# TASK INSTRUCTIONS
Return the lines below that contain the word "lead".

# DATA FOR THIS TASK
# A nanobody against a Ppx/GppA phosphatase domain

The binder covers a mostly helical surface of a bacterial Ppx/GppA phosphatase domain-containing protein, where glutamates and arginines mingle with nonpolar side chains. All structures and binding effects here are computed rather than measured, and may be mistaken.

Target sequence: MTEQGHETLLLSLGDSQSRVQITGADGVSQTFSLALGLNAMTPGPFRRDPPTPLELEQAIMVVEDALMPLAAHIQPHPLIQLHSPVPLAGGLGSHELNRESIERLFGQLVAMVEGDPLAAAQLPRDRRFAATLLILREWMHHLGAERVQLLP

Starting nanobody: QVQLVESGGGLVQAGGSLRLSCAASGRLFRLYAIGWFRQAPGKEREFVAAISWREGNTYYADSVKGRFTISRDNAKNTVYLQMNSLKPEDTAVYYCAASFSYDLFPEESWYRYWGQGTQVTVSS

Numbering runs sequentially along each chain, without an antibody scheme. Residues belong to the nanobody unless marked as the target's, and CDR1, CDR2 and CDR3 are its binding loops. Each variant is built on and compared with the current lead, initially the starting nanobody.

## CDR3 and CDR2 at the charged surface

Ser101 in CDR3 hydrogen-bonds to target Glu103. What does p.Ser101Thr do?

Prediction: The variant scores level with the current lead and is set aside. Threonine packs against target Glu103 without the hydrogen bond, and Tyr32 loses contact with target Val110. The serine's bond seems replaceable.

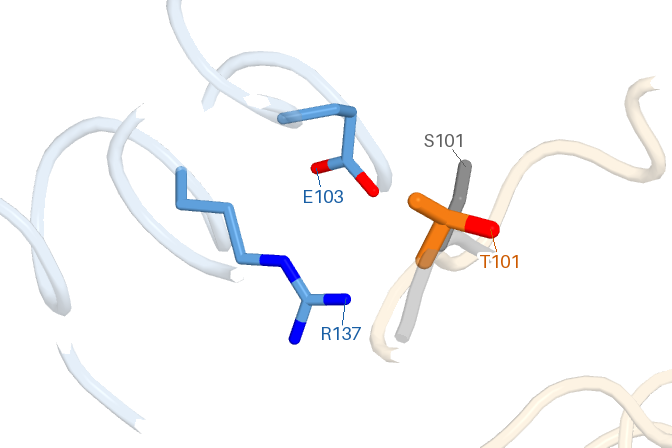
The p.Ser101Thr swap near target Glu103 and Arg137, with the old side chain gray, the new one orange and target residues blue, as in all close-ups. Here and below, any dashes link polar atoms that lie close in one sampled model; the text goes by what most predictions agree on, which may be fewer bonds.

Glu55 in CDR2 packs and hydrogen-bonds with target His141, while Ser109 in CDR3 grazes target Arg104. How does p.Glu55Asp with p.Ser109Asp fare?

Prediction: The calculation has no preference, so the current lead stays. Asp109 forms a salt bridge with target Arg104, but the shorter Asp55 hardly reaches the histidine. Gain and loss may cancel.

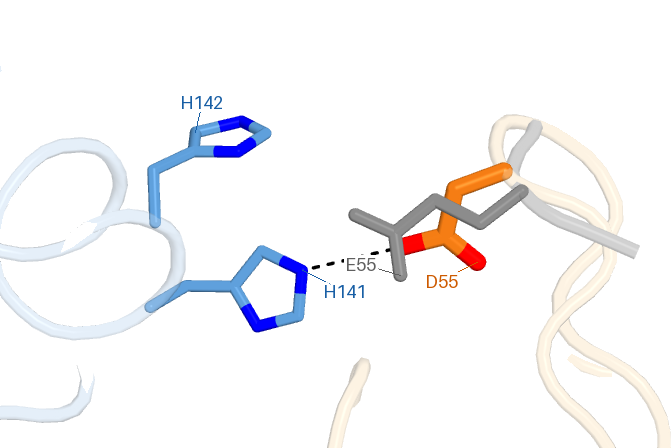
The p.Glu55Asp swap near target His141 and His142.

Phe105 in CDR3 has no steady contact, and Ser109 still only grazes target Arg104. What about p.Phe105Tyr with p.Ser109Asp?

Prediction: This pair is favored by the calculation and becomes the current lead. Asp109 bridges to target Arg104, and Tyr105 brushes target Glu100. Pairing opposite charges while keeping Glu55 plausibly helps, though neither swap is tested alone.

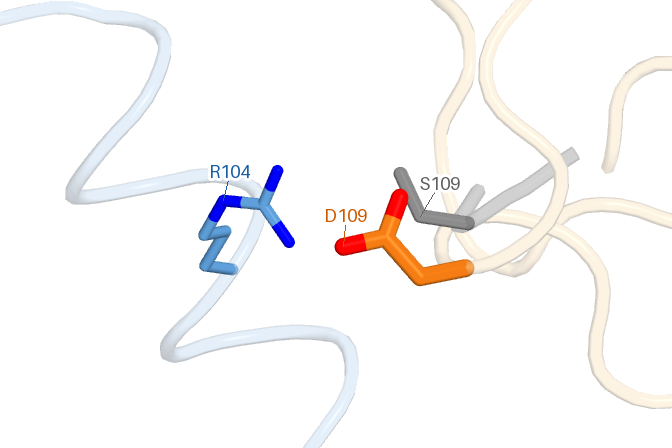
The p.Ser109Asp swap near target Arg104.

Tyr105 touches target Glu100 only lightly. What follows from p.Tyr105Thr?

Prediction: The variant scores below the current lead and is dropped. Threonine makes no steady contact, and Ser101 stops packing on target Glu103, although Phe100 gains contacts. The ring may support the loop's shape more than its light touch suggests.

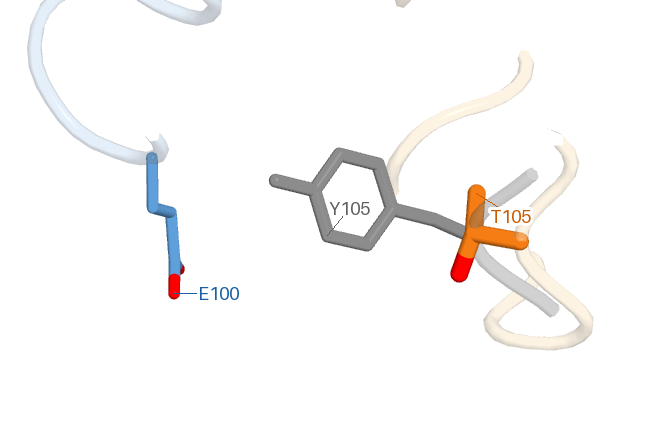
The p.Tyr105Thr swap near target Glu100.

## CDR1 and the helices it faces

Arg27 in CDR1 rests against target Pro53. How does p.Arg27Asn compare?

# RESULT OF THE EXERCISE
Numbering runs sequentially along each chain, without an antibody scheme. Residues belong to the nanobody unless marked as the target's, and CDR1, CDR2 and CDR3 are its binding loops. Each variant is built on and compared with the current lead, initially the starting nanobody.
Prediction: The variant scores level with the current lead and is set aside. Threonine packs against target Glu103 without the hydrogen bond, and Tyr32 loses contact with target Val110. The serine's bond seems replaceable.
Prediction: The calculation has no preference, so the current lead stays. Asp109 forms a salt bridge with target Arg104, but the shorter Asp55 hardly reaches the histidine. Gain and loss may cancel.
Prediction: This pair is favored by the calculation and becomes the current lead. Asp109 bridges to target Arg104, and Tyr105 brushes target Glu100. Pairing opposite charges while keeping Glu55 plausibly helps, though neither swap is tested alone.
Prediction: The variant scores below the current lead and is dropped. Threonine makes no steady contact, and Ser101 stops packing on target Glu103, although Phe100 gains contacts. The ring may support the loop's shape more than its light touch suggests.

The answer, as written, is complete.